Incomes, house prices, city sizes, file sizes — pile them up and the histogram isn't a tidy bell. It leans, with a long thin tail dragging off to one side. That lean has a name: skewness.
Skewness measures how lopsided a distribution is. Right-skewed (positive): a long tail to the right, mean > median. Left-skewed (negative): long tail to the left, mean < median. Symmetric: mean ≈ median, no skew.
Skew decides whether to report the mean or the median, whether 'normal-distribution' methods apply, and whether your data has a long-tail risk you're underestimating.
Reading the skew
- Tail points right → right-skewed (positive); mean > median. (Incomes, house prices.)
- Tail points left → left-skewed (negative); mean < median. (Exam scores when most do well.)
- No tail, symmetric → mean ≈ median ≈ mode. (Heights, measurement errors.)
- Rule of thumb: the mean is dragged toward the long tail.
A dataset has mean 50 and median 35. Is it skewed? Which way?
Why does the news report 'median home price', not 'mean home price'?
Home prices are heavily right-skewed — a handful of multimillion-pound mansions yank the mean far above what a typical house costs. The median sits at the middle house, immune to those few extremes.

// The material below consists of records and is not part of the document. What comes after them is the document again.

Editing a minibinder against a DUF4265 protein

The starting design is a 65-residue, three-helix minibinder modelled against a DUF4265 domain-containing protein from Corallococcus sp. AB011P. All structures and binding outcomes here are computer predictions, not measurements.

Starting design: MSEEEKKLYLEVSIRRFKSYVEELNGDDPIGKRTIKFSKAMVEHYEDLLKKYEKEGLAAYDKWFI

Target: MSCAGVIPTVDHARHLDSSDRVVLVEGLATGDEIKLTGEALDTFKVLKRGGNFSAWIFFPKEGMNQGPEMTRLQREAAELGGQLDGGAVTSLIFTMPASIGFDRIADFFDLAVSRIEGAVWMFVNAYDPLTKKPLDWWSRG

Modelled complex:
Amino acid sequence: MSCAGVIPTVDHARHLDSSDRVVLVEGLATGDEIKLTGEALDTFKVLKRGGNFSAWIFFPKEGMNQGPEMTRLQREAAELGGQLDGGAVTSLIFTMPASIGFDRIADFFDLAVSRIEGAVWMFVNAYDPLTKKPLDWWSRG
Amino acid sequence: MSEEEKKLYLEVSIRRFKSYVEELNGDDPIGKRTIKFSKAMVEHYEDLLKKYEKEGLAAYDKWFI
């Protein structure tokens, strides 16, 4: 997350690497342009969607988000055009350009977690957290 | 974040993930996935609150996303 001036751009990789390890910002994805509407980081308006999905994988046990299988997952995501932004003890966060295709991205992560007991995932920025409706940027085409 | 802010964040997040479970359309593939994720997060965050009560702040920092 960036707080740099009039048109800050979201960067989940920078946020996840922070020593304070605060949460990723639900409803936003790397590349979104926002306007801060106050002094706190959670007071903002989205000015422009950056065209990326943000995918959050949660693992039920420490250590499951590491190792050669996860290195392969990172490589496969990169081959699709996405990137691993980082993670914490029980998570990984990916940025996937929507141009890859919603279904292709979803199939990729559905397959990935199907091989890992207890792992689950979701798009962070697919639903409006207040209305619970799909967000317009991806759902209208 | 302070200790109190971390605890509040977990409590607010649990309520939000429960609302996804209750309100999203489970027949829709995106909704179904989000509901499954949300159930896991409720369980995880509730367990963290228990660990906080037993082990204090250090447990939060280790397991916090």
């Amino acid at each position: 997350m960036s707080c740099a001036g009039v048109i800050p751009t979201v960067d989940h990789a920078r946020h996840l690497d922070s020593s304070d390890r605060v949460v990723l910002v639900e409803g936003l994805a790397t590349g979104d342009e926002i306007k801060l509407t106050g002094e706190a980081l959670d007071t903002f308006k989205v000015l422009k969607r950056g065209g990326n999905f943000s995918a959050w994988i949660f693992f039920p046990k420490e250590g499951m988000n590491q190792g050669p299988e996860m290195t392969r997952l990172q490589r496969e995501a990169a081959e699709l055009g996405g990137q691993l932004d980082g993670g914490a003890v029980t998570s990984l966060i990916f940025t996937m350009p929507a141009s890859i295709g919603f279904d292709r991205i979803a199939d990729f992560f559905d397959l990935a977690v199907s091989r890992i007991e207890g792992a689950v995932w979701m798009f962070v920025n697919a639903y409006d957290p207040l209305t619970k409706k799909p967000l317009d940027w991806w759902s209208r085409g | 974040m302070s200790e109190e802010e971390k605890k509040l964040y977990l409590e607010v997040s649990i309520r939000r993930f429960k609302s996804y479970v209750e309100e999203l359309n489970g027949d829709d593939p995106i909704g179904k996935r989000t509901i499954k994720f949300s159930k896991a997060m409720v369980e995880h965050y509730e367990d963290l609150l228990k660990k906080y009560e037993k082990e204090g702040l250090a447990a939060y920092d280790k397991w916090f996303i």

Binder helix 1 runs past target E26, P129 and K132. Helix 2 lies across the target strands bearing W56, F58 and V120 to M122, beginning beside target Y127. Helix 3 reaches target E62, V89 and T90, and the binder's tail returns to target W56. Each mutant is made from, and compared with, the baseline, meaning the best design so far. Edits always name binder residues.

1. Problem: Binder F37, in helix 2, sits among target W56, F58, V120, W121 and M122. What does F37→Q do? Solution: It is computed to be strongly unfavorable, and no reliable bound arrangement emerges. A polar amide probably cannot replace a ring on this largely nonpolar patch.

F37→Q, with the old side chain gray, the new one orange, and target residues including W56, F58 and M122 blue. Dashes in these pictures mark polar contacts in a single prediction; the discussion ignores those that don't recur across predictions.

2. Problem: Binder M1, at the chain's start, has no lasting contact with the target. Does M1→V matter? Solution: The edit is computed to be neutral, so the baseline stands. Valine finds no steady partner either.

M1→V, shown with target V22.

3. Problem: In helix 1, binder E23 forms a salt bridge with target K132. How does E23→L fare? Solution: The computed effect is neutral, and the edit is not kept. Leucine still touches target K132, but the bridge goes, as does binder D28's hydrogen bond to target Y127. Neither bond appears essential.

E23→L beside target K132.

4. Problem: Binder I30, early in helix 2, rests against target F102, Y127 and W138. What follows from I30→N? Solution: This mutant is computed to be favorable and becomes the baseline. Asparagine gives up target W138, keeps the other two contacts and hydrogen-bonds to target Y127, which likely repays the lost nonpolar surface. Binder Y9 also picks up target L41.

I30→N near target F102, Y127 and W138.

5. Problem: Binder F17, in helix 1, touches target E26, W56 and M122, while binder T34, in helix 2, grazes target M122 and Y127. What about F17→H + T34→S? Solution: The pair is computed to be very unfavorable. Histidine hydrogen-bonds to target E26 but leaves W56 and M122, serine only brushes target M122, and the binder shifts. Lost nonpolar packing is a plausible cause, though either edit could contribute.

Applying 'normal-distribution' rules to skewed data. The 68-95-99.7 rule, symmetric confidence intervals, mean-as-typical — all assume rough symmetry. On strongly skewed data they mislead, sometimes badly.
Memory hook: the skew direction is the direction the tail points (not where the bump is). 'Right-skewed' = tail trails off to the right, even though the hump is on the left.
- Skewness = lopsidedness; the tail's direction names it (right/positive or left/negative).
- The mean gets dragged toward the long tail — so mean > median when right-skewed.
- For skewed data, prefer the median and don't trust symmetric-normal shortcuts.